В конце пятидесятых годов мать Макария сдала, она сильно похудела и обезножела. Епифания с горечью понимала: скоро матушка уйдет с земли, и как жить без нее?

Восемнадцатого июля, число Епифания запомнила на всю жизнь, Макария около полуночи зазвала воспитанницу в свою опочивальню и велела:

– Садись да слушай. В субботу я умру!

Епифания перекрестилась и воскликнула:

– О нет! Пожалуйста!

– Сказано, молчи, – вздохнула настоятельница, – беседа долгая, сил у меня мало, рак всю съел, спасибо, мать Одигитрия отваром поит, а то бы криком изошла. Хорошо, приготовься к испытанию. Ты – моя дочь.

Удивление девушки было настолько велико, что она забыла осенить себя крестным знамением.

– Родная, – продолжала Макария, – так в Буркинской обители заведено, принадлежим мы к древу Столпских, древняя фамилия, всех нас истребить хотели, и тогда, в тысяча пятьсот двенадцатом году, Марфа Столпская основала обитель.

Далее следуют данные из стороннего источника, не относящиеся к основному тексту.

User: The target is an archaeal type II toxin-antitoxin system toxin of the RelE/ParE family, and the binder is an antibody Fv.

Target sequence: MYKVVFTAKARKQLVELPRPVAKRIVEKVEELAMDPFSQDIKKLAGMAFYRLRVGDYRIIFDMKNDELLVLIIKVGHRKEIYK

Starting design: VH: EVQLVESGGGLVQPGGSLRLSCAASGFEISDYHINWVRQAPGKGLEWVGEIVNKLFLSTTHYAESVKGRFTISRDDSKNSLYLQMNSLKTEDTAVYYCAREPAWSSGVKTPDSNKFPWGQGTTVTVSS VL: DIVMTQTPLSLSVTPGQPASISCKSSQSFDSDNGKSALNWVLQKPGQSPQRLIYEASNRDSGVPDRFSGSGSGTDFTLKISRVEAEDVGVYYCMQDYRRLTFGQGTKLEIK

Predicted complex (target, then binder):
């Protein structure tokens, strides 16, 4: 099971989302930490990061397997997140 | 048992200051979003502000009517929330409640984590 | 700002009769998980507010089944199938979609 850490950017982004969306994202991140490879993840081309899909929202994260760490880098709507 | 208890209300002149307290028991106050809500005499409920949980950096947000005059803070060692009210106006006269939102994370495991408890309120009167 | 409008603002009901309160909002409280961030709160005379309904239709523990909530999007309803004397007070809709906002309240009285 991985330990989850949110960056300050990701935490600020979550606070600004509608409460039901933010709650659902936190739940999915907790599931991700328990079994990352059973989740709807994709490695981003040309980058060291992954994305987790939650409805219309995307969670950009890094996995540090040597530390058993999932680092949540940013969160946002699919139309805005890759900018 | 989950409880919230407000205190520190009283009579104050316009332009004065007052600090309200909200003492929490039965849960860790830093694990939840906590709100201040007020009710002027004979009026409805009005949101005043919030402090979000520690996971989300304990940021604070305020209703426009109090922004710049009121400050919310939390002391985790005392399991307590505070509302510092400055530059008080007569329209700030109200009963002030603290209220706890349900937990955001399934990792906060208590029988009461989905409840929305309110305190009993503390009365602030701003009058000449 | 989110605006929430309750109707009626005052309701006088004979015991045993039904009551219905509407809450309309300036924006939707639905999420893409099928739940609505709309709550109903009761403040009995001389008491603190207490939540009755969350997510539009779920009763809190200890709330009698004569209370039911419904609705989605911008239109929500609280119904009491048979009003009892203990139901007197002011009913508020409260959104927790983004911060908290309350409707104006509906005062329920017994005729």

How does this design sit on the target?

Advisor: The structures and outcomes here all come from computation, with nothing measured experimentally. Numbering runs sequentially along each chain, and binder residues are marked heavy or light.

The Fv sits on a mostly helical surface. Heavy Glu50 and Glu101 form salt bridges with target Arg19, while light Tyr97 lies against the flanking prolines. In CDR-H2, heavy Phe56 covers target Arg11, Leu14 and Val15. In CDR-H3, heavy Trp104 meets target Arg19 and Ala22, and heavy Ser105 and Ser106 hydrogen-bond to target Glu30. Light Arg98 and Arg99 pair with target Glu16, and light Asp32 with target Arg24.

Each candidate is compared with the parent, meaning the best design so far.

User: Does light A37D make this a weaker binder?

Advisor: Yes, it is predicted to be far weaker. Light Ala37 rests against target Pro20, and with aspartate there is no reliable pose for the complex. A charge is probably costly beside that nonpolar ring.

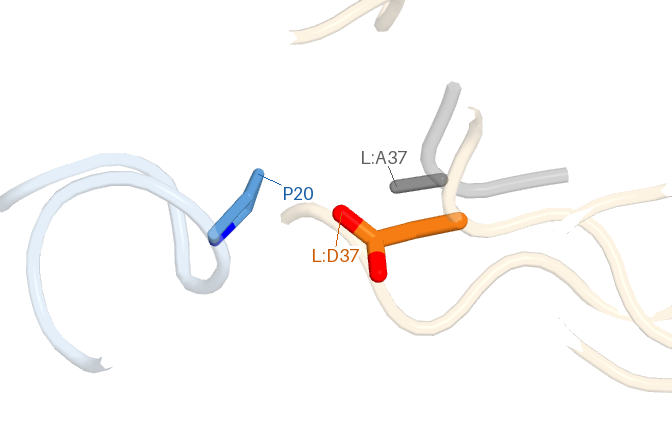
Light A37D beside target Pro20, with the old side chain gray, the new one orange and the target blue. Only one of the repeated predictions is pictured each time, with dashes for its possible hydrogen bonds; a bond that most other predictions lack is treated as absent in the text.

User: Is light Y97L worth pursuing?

И с тех пор настоятельницами тут становились только женщины нашего рода. Ты ведь знаешь, как детей зачинают?

Епифания кивнула.

– Мать Одигитрия объясняла.

– Хорошо, придется тебе через это же испытание пройти, чтобы монастырь без присмотра не остался.

Девушка вспыхнула огнем.

– Но, матушка…

– То моя последняя воля, – сухо проронила Макария, – завет предков, обитель наша, на века поклянись, что всю свою жизнь станешь служить монастырю верой и правдой. На иконе! Вот на той.

Пришлось Епифании подчиниться.

– А теперь ступай к Одигитрии, – велела, задыхаясь, Макария, – ей много чего тебе рассказать надо, сама хотела правду открыть, да сил нет. Надобно их до завтра сберечь, когда тебя на свое место перед всеми поставлю.

Ошарашенная, приученная безоговорочно подчиняться настоятельнице, Епифания пошла к Одигитрии и узнала новые, шокирующие обстоятельства.

Испокон века в обители передается секрет неких лекарств. Они после довольно длительного применения делают человека похожим на труп до такой степени, что врачи выдают свидетельство о смерти. Другие снадобья воскрешают лжепокойника. Монахини пользуются зельями лишь в самом крайнем случае, когда обители грозит уничтожение, они подбирают нужную кандидатуру, готовую ради веры страдать по полной программе, и творят «чудо». Последним из таких Достойных был Иван Никифоров.

– Так это обман! – прошептала Епифания.